Data extracted from a collection
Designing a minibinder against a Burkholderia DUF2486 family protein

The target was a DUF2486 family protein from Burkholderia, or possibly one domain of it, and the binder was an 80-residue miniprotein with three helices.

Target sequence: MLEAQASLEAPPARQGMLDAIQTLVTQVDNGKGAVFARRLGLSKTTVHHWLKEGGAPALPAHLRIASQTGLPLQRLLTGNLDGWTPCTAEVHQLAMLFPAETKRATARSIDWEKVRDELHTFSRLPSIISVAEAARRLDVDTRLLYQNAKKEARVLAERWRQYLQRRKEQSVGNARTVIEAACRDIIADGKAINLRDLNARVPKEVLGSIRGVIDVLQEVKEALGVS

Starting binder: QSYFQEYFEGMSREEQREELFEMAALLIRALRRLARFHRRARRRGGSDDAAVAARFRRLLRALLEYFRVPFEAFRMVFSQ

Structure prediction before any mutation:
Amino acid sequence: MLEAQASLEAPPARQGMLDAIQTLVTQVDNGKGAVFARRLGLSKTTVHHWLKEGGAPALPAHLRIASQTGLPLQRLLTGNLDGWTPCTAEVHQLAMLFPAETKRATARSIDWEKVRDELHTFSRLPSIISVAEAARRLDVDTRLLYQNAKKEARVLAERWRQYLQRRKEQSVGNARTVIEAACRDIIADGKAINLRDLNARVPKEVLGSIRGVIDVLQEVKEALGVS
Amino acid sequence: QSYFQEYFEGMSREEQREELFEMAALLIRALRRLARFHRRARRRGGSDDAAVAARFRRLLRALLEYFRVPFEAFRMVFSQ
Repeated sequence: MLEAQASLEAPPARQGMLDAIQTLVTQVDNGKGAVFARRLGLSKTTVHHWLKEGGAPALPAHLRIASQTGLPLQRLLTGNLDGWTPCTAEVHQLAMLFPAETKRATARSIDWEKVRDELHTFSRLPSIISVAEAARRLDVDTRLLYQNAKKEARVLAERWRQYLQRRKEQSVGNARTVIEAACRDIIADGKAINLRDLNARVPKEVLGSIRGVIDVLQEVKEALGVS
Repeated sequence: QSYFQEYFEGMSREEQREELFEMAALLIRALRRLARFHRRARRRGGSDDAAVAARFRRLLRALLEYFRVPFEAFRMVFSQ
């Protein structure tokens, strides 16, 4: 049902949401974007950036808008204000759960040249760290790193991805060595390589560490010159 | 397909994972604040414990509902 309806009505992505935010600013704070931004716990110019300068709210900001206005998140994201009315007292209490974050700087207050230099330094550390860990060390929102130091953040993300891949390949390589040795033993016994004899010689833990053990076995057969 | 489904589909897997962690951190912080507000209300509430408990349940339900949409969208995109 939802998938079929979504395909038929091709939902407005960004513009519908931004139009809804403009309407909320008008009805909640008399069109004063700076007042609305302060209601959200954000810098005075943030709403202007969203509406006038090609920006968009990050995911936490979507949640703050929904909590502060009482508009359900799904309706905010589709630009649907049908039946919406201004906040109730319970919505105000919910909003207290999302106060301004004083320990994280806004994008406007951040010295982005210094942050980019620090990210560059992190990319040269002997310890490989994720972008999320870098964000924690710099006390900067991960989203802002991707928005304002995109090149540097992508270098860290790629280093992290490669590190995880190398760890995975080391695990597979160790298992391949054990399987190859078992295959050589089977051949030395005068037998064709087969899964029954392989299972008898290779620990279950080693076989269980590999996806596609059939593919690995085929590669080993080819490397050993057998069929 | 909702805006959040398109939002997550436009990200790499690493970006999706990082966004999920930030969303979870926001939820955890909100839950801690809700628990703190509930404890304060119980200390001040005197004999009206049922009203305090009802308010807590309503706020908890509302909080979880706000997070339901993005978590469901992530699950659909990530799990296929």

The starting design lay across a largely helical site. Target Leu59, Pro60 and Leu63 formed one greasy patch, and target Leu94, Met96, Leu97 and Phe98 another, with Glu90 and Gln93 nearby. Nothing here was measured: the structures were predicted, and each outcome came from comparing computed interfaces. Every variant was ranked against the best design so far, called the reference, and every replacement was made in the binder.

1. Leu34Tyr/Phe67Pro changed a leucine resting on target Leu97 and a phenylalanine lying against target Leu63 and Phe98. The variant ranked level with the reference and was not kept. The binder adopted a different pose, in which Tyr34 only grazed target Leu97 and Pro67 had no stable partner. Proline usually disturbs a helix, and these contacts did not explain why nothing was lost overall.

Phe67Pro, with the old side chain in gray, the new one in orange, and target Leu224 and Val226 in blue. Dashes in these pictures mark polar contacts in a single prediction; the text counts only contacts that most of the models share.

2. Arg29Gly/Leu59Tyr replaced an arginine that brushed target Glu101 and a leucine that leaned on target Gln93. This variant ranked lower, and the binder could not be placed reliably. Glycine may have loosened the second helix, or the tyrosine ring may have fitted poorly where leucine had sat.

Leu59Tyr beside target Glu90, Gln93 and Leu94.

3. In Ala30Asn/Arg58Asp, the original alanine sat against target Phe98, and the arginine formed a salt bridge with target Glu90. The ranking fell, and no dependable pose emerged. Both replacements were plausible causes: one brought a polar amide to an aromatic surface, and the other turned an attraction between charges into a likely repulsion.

* _ACTION ITEM_: The lines of the records that contain the string "leucine" should be located and copied.

* _OUTPUT BELOW_:
1. Leu34Tyr/Phe67Pro changed a leucine resting on target Leu97 and a phenylalanine lying against target Leu63 and Phe98. The variant ranked level with the reference and was not kept. The binder adopted a different pose, in which Tyr34 only grazed target Leu97 and Pro67 had no stable partner. Proline usually disturbs a helix, and these contacts did not explain why nothing was lost overall.
2. Arg29Gly/Leu59Tyr replaced an arginine that brushed target Glu101 and a leucine that leaned on target Gln93. This variant ranked lower, and the binder could not be placed reliably. Glycine may have loosened the second helix, or the tyrosine ring may have fitted poorly where leucine had sat.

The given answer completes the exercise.